**MATERIAL FOR THIS TASK**
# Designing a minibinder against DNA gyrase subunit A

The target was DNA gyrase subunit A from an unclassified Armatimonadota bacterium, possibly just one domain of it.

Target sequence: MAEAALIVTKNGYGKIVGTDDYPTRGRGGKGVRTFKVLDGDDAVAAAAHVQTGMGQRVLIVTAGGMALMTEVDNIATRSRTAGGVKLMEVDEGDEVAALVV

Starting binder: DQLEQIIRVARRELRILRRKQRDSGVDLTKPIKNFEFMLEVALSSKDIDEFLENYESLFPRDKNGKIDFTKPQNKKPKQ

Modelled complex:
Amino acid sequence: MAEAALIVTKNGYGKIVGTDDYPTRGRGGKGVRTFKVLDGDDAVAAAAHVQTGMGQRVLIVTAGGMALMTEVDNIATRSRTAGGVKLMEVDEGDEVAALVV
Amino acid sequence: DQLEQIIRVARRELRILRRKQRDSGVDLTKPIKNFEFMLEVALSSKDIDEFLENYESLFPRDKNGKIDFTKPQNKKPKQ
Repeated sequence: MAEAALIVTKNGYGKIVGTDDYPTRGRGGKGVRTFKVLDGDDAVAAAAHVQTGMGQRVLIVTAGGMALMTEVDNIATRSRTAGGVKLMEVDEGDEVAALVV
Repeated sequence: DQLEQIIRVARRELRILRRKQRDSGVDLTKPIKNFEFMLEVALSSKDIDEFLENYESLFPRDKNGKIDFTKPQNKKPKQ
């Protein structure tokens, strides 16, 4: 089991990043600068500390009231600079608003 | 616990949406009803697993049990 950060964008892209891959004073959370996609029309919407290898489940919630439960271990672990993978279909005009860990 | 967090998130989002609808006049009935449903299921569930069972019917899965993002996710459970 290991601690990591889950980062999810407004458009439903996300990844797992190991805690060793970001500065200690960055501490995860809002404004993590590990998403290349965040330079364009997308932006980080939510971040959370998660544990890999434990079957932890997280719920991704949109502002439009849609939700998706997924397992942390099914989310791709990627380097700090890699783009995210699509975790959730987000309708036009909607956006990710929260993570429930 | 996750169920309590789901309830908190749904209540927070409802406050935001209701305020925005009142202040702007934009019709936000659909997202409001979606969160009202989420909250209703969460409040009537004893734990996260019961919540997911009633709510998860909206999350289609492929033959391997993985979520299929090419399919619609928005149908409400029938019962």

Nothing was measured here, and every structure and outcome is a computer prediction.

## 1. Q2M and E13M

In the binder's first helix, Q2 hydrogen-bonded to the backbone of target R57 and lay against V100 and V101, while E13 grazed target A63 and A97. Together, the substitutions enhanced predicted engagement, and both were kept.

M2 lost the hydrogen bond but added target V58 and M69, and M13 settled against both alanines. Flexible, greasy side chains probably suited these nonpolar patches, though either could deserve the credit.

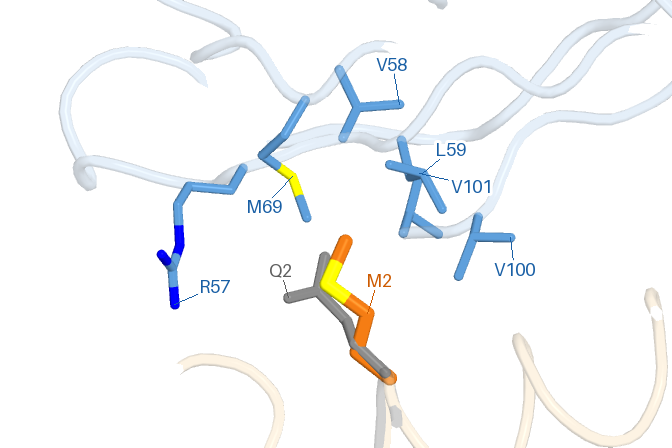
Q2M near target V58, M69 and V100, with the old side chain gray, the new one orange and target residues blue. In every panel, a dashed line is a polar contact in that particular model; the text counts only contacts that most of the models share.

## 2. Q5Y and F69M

**EXERCISE OBJECTIVE**
Find how many lines in the entries above use the word "both". Write the number alone.

**COMPLETED TASK**
2